Things can move at such a pace
The second hand just waved goodbye
You know the light has left his face
But you can't recall just where or why
So there was really nothing to it
I just went and cut right through it
I said I'm gonna let him fly
Oh yeah

There's no mercy in a live wire
No rest at all in freedom
Choices we are given
It's no choice at all
The proof is in the fire
You touch before it moves away - yeah
But you must always know
How long to stay and when to go

And there ain't no talkin' to this man
He's been trying to tell me so
It took a while to understand
The beauty of just letting go
Cause it would take an acrobat
I already tried all that
I'm gonna let him fly
I'm gonna let him fly
I'm gonna let him fly

Friday, January 16, 2009

Snap!

It was -12 degrees F this morning. My car did not want to start. My dog was shivering so badly she could hardly stand. My winter jacket, which was fully dry, somehow managed to freeze on the two-minute walk to get the paper at the end of the driveway.
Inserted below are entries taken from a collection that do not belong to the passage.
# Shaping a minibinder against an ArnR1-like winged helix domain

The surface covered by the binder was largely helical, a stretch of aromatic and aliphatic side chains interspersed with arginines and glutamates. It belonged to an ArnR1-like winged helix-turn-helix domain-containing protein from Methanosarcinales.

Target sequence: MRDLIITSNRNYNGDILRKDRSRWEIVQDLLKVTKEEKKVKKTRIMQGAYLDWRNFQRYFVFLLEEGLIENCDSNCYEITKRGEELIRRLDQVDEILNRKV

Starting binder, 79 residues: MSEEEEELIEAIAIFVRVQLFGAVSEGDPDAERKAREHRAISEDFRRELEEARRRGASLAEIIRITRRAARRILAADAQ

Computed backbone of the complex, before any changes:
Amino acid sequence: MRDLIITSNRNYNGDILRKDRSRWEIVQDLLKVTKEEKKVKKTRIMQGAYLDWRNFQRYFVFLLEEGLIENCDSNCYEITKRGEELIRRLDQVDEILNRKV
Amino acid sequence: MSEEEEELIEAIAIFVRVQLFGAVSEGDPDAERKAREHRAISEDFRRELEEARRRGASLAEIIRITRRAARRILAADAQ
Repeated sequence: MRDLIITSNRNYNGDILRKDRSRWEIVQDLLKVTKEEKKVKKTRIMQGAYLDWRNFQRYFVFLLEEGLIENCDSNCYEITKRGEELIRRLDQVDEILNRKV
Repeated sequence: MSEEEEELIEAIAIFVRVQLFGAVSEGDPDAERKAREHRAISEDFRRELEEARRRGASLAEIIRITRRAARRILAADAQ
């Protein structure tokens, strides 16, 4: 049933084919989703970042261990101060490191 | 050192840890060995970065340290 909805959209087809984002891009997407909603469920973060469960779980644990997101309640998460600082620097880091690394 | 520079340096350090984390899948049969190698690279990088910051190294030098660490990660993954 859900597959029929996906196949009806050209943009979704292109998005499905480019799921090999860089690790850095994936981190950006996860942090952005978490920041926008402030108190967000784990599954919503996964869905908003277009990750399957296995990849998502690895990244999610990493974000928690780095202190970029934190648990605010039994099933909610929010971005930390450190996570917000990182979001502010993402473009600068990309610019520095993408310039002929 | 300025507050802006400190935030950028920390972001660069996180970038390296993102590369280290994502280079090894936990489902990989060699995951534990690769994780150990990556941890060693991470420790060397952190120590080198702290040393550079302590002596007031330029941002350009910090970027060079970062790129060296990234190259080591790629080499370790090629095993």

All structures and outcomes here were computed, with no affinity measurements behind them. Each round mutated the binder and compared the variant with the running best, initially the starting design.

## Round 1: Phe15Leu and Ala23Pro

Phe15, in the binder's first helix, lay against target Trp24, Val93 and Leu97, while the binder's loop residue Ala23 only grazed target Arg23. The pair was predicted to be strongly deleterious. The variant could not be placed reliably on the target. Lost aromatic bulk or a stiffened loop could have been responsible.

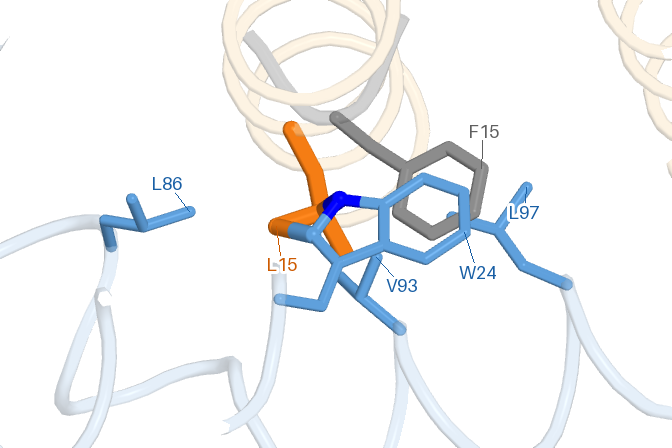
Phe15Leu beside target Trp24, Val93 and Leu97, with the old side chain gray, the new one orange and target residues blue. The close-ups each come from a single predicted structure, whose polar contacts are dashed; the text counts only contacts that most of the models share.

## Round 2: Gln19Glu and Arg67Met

I was just starting to enjoy winter...the flocked evergreen trees, the sparkly walkways, the icy maple tree branches, deep breaths of clean fresh cold air...and this morning, I could hardly breathe in because it actually hurt. My eyelashes froze.

I want to snap my fingers and have it be springtime. Or at least +20 degrees F. But this will help me appreciate the spring rains so much more, I suppose. And hot tea.

Tuesday, January 13, 2009

Peace and Quiet

I had an entirely different experience snowshoeing today than yesterday.

It was overcast and the trails were empty, no dog by my side. Just me and the snow weighing heavily on the tree branches. I reached a part of the trail where the branches were bent down, enclosing the trail at the top while the packed snow insulated the bottom. A lone raven called just once over my head, and a thin ribbon of icy water trickled below the trail. The whole scene was very cozy and intimate. I felt more at peace in that moment than just about any other moment I can remember, and for that I am grateful.